**TASK GOAL:**
Below are records. Copy every line with "little" in it.

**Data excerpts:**
^^^^

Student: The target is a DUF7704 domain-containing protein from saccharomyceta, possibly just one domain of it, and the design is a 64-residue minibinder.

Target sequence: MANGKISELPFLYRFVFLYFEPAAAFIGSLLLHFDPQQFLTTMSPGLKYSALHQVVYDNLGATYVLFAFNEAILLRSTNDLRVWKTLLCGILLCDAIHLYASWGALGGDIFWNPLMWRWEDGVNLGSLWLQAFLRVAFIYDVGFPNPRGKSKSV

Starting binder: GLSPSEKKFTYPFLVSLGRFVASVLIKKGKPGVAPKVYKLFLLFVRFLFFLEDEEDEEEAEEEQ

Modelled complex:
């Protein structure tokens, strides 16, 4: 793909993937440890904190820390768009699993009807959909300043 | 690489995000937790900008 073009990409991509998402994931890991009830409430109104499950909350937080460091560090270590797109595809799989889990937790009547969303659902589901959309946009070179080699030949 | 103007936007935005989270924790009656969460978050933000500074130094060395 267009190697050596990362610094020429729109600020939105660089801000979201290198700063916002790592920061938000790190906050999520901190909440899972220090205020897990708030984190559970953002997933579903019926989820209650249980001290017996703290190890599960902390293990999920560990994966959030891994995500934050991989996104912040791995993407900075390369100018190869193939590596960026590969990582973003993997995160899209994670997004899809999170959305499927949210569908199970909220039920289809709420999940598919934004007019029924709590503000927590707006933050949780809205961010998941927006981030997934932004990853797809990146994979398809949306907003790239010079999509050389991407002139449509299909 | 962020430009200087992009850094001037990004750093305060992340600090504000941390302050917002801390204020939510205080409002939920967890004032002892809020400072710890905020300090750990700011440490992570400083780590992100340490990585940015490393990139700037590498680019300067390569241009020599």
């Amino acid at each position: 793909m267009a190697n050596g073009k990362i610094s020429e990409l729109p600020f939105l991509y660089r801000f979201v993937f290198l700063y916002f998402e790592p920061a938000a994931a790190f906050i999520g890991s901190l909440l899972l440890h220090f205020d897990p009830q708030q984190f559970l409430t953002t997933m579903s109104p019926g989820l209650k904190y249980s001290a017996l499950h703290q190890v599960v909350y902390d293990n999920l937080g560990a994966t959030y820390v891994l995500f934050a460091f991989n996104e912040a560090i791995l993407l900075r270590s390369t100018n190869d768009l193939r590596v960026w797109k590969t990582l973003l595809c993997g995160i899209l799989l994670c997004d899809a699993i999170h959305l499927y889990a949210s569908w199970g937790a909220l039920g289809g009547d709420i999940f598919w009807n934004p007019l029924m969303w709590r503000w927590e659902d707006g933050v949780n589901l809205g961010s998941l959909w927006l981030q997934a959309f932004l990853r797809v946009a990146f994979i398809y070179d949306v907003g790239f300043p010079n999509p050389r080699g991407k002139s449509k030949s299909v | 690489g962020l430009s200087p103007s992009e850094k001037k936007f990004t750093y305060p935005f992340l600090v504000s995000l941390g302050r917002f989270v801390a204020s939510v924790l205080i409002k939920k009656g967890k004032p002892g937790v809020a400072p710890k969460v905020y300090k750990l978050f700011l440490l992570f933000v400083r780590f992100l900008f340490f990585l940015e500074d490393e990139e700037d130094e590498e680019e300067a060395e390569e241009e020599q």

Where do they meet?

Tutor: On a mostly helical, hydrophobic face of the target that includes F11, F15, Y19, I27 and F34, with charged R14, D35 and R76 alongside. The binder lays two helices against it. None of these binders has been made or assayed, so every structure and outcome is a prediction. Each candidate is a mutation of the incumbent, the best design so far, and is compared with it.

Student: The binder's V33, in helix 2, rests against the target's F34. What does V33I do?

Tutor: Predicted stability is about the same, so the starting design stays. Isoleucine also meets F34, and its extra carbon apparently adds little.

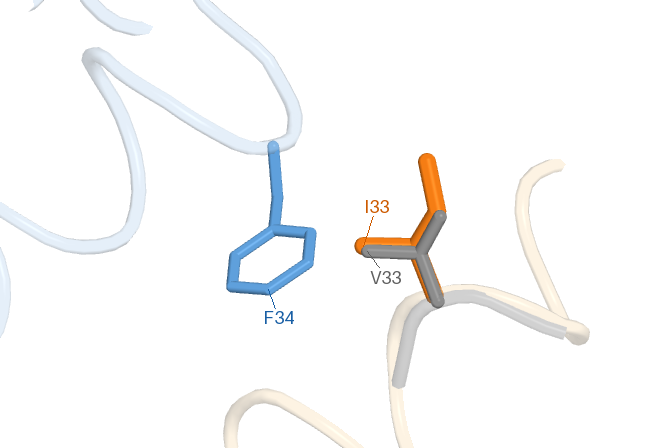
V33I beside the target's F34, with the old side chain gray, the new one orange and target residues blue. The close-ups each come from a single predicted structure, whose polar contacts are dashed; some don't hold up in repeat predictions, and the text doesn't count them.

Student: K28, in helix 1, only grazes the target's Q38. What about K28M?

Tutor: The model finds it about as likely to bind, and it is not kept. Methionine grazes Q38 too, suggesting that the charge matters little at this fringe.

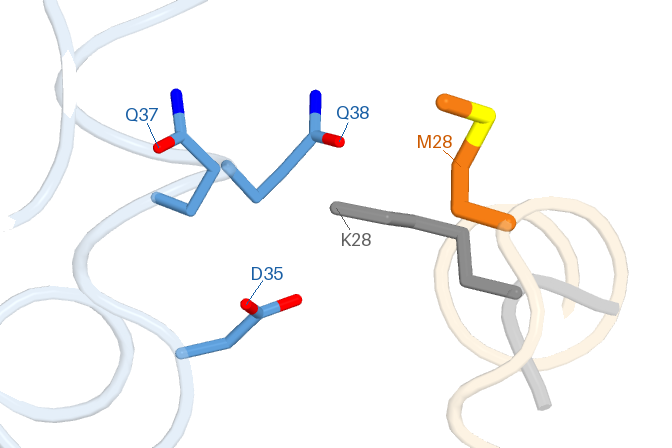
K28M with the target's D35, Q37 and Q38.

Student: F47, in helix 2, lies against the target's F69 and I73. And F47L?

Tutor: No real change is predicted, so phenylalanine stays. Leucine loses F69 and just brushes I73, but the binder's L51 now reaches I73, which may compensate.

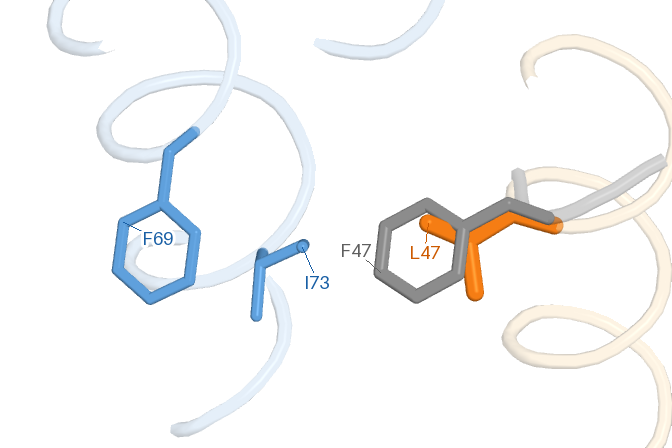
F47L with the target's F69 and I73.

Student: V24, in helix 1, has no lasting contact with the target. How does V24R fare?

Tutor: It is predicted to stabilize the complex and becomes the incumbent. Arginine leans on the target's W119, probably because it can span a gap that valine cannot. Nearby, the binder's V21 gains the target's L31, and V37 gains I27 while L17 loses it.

^^^^

**TASK RESULT:**
Tutor: Predicted stability is about the same, so the starting design stays. Isoleucine also meets F34, and its extra carbon apparently adds little.
Tutor: The model finds it about as likely to bind, and it is not kept. Methionine grazes Q38 too, suggesting that the charge matters little at this fringe.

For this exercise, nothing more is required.